→ DATA EXTRACT
◇ ◇ ◇ ◇
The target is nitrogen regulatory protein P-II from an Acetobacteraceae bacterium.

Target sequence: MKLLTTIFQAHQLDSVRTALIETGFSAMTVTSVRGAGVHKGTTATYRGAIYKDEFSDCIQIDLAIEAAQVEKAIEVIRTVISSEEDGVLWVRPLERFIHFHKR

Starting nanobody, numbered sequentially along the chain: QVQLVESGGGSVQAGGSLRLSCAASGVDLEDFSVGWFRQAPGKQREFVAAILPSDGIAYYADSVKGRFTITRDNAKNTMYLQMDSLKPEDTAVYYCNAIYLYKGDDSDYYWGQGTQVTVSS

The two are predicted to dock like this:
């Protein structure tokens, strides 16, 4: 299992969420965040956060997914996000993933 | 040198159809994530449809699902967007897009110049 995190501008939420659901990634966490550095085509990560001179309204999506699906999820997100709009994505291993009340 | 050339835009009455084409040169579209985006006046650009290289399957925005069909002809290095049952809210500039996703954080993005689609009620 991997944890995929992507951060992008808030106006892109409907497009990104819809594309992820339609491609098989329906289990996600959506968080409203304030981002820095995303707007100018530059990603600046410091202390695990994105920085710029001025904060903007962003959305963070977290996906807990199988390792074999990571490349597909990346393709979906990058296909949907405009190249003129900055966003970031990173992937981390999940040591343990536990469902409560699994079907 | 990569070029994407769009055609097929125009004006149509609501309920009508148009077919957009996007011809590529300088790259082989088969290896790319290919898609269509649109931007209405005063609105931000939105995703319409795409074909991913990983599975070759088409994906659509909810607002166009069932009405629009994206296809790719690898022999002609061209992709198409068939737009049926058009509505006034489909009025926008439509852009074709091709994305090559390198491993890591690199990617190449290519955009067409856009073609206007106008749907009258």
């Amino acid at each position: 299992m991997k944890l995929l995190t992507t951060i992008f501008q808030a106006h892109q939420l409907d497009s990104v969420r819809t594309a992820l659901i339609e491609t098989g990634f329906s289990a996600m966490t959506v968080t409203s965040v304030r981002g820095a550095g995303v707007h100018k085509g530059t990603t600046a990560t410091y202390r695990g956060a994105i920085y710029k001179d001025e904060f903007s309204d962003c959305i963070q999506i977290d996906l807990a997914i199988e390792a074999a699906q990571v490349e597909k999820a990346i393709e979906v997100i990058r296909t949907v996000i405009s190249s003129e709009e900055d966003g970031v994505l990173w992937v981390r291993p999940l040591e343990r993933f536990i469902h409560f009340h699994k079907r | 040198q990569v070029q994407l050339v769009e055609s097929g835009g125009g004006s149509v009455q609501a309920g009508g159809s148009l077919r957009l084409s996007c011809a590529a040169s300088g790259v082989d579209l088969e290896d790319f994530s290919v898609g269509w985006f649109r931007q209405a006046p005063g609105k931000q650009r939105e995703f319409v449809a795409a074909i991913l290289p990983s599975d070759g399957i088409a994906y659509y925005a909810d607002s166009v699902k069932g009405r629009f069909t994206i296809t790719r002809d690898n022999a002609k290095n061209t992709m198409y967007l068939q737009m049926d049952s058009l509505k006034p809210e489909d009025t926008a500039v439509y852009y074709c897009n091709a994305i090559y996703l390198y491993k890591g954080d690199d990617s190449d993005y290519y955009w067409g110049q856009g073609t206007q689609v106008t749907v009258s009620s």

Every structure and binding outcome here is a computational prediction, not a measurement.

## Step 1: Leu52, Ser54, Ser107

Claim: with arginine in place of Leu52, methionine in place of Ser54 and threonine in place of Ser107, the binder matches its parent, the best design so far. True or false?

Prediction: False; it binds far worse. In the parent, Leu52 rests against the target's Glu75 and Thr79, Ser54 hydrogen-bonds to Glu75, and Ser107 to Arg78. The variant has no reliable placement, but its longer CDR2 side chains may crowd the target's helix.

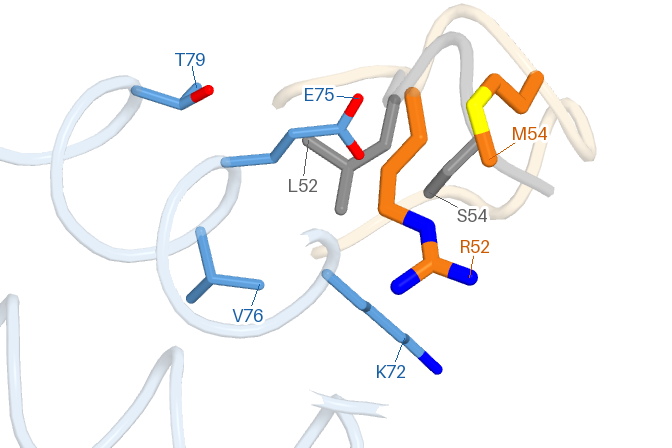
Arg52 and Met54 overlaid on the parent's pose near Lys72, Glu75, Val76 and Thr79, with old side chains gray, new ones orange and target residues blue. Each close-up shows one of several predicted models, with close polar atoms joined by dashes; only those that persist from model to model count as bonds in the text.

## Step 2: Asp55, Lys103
◇ ◇ ◇ ◇
→ AIM OF THE EXERCISE
If a line above holds the word "Step", count it; then say how many such lines there are and nothing else.

→ RESULT
2